Exercise description → Return every line from the one with "F18W, in the" through the one with "Y15F beside target Phe21, Thr93 and Gly94.", inclusive, exactly as it appears below.

Dataset excerpts →
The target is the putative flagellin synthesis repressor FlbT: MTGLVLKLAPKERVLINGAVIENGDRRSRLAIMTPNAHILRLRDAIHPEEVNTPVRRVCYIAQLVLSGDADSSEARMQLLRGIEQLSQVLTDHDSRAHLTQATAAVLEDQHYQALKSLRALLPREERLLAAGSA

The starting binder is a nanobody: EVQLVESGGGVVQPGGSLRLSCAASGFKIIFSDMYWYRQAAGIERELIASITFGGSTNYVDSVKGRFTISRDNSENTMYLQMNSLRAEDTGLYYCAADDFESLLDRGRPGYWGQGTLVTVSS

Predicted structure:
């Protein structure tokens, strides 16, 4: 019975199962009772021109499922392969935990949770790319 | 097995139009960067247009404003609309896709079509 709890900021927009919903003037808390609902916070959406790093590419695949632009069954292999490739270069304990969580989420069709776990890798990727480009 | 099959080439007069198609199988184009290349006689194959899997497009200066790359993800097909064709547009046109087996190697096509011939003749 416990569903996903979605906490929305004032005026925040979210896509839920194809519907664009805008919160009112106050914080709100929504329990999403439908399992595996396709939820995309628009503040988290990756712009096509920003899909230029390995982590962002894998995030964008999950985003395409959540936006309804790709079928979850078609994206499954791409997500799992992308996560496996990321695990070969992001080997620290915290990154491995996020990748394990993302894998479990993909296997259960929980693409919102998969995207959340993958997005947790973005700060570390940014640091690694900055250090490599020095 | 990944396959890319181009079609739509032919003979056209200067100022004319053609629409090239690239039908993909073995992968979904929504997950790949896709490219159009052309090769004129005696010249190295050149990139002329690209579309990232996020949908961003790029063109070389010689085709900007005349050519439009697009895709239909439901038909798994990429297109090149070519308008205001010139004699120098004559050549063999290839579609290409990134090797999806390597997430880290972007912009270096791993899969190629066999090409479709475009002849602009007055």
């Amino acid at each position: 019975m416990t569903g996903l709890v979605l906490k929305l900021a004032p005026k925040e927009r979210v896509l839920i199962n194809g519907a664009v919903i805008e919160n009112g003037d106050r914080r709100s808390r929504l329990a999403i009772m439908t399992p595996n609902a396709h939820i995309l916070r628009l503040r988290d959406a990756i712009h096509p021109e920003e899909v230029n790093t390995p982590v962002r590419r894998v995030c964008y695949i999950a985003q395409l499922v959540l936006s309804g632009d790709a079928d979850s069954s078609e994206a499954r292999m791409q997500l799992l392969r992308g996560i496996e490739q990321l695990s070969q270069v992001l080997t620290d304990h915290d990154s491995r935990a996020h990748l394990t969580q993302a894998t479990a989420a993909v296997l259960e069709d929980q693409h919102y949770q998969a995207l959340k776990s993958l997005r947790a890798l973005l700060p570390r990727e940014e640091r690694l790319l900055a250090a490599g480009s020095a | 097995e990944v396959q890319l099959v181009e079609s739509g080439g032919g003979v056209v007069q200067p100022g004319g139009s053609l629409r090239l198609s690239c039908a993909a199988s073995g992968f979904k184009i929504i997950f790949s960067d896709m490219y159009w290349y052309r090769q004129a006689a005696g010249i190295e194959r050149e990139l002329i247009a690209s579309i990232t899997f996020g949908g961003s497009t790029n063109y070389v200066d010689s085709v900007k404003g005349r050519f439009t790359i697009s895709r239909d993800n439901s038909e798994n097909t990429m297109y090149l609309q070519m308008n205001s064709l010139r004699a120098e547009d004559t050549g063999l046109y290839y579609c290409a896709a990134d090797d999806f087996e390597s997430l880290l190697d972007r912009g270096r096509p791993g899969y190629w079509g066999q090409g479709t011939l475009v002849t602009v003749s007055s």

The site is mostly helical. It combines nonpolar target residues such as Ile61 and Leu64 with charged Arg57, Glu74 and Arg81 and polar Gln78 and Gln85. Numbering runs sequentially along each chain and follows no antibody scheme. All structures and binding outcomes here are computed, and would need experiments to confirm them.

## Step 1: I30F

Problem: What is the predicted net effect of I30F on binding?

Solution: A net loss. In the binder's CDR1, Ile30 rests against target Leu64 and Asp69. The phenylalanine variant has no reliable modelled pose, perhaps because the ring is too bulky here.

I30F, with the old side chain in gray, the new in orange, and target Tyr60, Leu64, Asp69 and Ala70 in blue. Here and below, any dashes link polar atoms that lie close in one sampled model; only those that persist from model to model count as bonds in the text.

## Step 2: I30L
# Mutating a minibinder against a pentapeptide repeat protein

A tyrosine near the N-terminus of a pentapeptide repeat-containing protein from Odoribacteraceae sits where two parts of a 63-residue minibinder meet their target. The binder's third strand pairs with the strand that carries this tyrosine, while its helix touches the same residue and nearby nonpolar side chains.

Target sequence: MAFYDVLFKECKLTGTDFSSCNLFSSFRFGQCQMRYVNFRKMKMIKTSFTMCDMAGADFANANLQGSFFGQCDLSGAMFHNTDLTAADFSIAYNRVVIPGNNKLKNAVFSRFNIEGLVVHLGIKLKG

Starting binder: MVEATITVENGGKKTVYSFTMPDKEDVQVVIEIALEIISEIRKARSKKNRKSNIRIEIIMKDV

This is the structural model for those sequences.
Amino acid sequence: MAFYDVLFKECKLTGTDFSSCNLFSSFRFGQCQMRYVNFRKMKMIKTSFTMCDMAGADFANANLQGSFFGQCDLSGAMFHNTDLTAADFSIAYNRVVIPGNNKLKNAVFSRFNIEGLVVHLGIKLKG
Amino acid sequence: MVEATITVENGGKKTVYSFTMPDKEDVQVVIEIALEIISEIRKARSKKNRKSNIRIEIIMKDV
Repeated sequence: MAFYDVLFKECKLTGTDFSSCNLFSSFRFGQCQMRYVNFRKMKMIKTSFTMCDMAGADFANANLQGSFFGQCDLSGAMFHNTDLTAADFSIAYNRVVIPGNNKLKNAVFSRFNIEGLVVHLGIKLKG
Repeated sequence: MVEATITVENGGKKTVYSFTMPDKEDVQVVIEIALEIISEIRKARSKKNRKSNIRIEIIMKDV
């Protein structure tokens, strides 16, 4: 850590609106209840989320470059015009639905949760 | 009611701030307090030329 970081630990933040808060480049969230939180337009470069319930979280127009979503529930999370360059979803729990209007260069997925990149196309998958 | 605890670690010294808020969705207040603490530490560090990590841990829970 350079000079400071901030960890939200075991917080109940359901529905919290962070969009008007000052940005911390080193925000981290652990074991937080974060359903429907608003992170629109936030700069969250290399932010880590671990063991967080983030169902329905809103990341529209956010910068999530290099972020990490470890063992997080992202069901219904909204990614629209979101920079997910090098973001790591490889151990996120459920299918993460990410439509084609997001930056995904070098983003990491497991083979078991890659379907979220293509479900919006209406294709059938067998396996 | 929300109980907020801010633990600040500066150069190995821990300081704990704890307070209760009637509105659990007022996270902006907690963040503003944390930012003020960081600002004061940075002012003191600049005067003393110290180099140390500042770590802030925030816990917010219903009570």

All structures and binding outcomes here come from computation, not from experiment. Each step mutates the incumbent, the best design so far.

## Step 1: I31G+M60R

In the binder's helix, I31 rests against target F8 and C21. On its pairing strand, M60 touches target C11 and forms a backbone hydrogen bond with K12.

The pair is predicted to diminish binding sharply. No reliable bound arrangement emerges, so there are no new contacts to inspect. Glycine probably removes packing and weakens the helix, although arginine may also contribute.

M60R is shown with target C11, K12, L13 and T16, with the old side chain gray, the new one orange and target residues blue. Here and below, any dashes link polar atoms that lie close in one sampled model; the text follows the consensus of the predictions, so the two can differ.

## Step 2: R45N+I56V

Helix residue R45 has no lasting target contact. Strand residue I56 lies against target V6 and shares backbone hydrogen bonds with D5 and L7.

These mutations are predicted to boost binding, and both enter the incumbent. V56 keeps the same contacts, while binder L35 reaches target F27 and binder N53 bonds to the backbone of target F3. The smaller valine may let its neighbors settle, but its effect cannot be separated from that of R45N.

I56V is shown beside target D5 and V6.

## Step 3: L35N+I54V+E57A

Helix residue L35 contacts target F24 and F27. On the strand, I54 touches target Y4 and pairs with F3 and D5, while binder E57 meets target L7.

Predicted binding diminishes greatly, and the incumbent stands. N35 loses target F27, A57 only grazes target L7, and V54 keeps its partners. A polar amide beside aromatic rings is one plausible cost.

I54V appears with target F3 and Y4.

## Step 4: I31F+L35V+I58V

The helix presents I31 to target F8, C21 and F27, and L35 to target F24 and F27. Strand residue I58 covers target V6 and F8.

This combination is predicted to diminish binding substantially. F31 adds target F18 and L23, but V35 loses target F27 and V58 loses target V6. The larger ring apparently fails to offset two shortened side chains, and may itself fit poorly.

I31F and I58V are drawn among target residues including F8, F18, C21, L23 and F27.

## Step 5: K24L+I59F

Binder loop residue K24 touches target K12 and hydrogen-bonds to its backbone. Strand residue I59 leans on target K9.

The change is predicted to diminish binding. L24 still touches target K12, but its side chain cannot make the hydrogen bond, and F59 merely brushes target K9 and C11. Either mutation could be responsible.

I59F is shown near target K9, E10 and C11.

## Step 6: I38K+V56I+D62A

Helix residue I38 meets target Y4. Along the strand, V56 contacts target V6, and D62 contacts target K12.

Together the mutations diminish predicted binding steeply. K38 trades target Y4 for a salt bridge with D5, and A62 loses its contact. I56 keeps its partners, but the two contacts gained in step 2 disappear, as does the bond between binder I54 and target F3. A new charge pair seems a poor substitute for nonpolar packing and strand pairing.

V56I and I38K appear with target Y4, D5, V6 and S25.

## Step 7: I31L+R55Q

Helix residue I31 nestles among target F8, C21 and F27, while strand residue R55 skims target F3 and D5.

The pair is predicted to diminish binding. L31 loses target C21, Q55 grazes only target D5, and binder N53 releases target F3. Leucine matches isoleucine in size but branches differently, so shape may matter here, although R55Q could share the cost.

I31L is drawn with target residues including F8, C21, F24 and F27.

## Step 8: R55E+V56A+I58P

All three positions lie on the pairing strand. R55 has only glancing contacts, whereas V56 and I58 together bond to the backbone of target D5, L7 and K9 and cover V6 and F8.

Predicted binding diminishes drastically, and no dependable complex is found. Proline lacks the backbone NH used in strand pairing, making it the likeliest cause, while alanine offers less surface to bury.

--

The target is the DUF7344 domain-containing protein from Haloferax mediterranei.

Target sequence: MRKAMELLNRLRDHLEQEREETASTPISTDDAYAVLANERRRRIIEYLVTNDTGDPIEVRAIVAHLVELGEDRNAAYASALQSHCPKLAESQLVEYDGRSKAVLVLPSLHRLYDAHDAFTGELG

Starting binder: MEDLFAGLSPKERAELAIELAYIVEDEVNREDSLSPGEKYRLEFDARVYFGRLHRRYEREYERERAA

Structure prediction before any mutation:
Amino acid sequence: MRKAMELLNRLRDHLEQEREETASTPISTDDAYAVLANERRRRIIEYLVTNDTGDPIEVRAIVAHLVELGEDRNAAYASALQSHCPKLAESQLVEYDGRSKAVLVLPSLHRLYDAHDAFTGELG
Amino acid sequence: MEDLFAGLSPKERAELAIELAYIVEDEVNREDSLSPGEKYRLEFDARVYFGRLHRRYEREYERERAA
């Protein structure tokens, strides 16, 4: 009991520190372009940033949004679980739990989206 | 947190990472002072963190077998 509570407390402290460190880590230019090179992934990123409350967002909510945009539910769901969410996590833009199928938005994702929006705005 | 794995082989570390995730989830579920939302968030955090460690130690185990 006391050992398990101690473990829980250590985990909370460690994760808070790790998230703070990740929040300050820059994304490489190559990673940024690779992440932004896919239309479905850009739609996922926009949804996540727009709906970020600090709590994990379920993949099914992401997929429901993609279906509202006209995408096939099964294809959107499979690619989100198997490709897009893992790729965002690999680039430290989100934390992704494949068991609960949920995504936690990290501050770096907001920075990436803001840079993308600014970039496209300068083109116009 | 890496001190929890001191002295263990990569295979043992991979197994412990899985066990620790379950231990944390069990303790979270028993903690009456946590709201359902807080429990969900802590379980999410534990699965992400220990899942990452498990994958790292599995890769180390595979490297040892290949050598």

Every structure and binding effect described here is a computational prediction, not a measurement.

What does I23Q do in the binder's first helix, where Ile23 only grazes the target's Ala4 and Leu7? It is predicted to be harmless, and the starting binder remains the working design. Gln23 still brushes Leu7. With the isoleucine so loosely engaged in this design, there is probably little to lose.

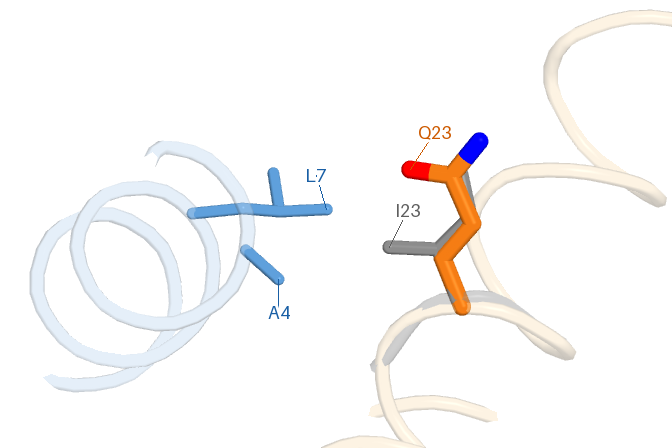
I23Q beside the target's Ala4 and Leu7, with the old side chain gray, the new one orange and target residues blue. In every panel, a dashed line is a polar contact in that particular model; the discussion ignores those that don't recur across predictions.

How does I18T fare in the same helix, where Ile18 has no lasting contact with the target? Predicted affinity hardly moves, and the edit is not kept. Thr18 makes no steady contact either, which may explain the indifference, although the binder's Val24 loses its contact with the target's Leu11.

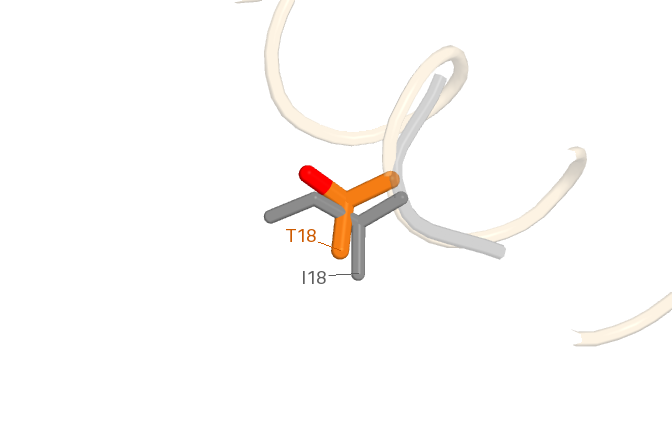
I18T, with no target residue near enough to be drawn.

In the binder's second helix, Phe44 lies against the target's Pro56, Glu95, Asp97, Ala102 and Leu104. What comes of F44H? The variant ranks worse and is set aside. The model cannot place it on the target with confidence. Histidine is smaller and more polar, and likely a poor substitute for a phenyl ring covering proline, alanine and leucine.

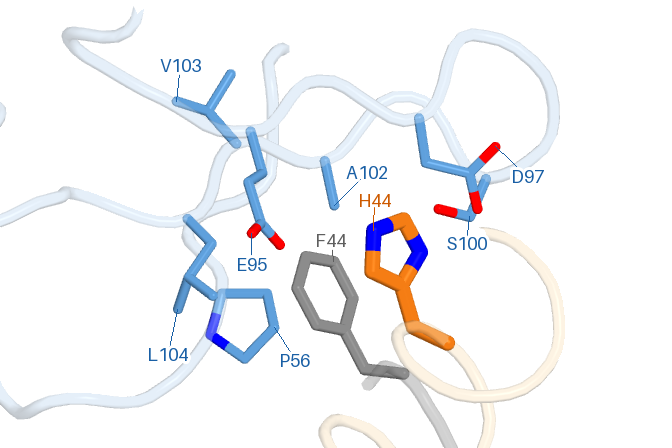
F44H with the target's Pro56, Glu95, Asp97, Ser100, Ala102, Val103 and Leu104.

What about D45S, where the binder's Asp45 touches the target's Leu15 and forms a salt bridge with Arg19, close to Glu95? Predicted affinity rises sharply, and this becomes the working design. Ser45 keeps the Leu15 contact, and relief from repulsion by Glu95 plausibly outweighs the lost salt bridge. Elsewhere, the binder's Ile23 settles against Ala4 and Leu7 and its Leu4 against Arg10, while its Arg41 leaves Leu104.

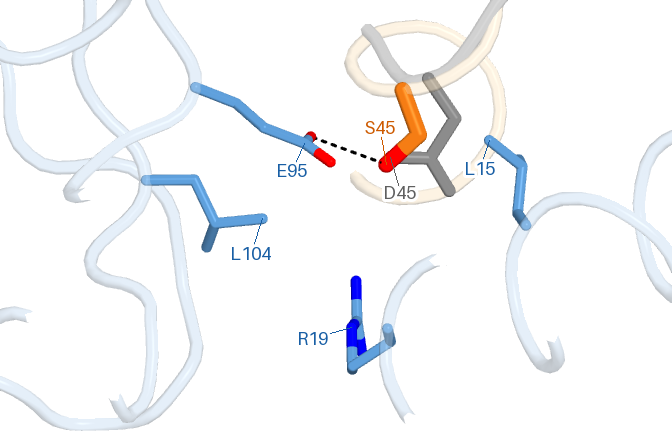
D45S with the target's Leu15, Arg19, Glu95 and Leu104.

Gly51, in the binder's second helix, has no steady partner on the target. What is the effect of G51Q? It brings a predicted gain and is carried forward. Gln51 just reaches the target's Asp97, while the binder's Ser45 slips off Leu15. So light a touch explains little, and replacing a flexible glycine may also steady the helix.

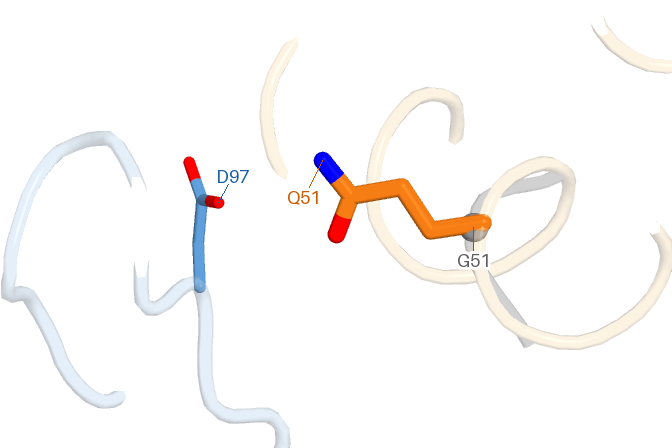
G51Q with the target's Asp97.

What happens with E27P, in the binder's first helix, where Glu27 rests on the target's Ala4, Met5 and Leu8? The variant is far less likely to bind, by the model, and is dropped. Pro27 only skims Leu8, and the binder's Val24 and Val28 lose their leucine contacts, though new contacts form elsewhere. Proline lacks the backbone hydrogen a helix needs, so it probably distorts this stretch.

---

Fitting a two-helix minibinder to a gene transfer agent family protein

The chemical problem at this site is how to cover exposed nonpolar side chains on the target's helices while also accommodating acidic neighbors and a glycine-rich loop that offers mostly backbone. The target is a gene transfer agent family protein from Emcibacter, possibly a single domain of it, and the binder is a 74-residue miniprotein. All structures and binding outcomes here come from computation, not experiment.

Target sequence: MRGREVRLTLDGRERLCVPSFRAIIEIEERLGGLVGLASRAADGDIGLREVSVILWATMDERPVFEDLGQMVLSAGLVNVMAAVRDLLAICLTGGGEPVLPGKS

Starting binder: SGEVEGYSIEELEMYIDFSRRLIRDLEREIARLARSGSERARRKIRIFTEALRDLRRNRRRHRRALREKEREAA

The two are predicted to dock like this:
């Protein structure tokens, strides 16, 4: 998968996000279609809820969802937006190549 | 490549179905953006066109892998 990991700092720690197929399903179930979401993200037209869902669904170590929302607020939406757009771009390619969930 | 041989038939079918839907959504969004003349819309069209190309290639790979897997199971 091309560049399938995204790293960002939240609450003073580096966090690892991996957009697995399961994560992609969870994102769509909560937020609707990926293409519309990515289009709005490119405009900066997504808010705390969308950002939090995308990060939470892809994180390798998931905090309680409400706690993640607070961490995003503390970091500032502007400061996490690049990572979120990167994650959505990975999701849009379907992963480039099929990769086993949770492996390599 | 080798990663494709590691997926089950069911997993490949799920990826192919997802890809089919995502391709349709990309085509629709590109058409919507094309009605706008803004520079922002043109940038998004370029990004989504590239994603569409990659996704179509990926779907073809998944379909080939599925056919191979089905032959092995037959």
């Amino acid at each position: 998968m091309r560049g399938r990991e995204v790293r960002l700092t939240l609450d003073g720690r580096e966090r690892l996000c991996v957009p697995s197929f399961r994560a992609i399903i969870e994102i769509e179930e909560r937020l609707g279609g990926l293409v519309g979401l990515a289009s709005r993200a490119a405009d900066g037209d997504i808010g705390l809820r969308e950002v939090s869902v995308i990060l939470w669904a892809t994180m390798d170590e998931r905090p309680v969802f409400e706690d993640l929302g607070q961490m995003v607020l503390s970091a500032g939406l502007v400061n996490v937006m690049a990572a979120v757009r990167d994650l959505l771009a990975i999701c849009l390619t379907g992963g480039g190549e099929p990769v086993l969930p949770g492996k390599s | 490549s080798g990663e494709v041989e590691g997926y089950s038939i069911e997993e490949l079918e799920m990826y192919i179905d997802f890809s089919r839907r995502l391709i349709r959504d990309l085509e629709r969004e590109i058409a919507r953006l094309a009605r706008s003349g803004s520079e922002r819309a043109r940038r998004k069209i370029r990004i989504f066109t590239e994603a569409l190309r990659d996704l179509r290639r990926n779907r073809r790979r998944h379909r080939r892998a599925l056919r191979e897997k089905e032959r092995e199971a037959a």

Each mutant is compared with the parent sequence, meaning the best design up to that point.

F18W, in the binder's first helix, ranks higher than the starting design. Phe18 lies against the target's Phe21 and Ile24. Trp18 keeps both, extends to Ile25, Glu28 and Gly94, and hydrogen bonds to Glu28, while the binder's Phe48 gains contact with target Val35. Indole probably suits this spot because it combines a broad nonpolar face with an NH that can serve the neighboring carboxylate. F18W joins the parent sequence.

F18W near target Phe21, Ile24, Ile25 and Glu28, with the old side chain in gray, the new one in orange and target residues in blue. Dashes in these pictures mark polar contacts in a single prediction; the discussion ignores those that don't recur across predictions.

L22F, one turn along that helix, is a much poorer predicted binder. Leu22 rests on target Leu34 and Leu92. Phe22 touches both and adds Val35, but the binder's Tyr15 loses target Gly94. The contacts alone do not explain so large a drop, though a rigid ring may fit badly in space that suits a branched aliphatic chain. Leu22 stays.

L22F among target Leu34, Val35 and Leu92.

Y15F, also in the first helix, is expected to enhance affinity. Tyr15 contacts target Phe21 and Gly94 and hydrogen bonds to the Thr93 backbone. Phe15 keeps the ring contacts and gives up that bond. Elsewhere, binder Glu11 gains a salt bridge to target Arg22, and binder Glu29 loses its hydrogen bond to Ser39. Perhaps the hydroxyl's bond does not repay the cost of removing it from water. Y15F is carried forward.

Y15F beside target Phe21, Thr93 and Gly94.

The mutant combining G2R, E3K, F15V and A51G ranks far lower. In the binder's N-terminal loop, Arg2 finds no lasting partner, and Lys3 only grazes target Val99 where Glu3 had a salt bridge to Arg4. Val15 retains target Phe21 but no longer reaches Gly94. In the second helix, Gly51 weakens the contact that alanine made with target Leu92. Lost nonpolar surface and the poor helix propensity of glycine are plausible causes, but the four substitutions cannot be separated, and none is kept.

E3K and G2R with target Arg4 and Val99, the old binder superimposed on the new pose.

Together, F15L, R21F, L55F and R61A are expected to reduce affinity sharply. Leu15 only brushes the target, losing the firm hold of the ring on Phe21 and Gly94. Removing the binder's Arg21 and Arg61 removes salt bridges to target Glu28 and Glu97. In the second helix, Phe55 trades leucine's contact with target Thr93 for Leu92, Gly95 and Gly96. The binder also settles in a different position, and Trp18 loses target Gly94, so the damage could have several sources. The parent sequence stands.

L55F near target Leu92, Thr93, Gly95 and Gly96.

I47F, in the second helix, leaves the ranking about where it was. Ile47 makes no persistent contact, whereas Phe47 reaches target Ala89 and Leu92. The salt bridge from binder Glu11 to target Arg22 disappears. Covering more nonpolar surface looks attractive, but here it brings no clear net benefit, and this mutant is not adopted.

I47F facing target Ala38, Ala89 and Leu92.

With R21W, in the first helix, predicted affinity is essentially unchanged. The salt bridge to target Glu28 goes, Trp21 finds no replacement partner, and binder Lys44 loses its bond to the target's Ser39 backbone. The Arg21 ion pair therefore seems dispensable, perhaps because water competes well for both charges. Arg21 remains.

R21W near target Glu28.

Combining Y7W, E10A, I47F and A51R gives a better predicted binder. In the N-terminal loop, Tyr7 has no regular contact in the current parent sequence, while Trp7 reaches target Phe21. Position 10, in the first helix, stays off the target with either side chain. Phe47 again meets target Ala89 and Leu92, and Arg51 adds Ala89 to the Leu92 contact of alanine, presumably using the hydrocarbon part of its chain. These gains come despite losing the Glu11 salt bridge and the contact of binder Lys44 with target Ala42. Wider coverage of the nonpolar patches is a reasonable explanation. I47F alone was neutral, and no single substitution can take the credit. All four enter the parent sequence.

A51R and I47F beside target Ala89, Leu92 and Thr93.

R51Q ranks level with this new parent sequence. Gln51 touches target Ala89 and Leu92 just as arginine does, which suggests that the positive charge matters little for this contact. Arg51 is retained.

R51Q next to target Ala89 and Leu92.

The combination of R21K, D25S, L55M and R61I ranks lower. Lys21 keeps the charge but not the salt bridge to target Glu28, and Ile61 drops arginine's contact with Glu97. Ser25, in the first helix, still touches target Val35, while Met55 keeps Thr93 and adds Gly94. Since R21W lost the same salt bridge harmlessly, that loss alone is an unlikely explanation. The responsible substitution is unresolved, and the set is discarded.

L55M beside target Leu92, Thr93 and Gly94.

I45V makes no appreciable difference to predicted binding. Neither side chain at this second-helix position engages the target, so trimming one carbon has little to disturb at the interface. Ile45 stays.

Answer area →
F18W, in the binder's first helix, ranks higher than the starting design. Phe18 lies against the target's Phe21 and Ile24. Trp18 keeps both, extends to Ile25, Glu28 and Gly94, and hydrogen bonds to Glu28, while the binder's Phe48 gains contact with target Val35. Indole probably suits this spot because it combines a broad nonpolar face with an NH that can serve the neighboring carboxylate. F18W joins the parent sequence.

F18W near target Phe21, Ile24, Ile25 and Glu28, with the old side chain in gray, the new one in orange and target residues in blue. Dashes in these pictures mark polar contacts in a single prediction; the discussion ignores those that don't recur across predictions.

L22F, one turn along that helix, is a much poorer predicted binder. Leu22 rests on target Leu34 and Leu92. Phe22 touches both and adds Val35, but the binder's Tyr15 loses target Gly94. The contacts alone do not explain so large a drop, though a rigid ring may fit badly in space that suits a branched aliphatic chain. Leu22 stays.

L22F among target Leu34, Val35 and Leu92.

Y15F, also in the first helix, is expected to enhance affinity. Tyr15 contacts target Phe21 and Gly94 and hydrogen bonds to the Thr93 backbone. Phe15 keeps the ring contacts and gives up that bond. Elsewhere, binder Glu11 gains a salt bridge to target Arg22, and binder Glu29 loses its hydrogen bond to Ser39. Perhaps the hydroxyl's bond does not repay the cost of removing it from water. Y15F is carried forward.

Y15F beside target Phe21, Thr93 and Gly94.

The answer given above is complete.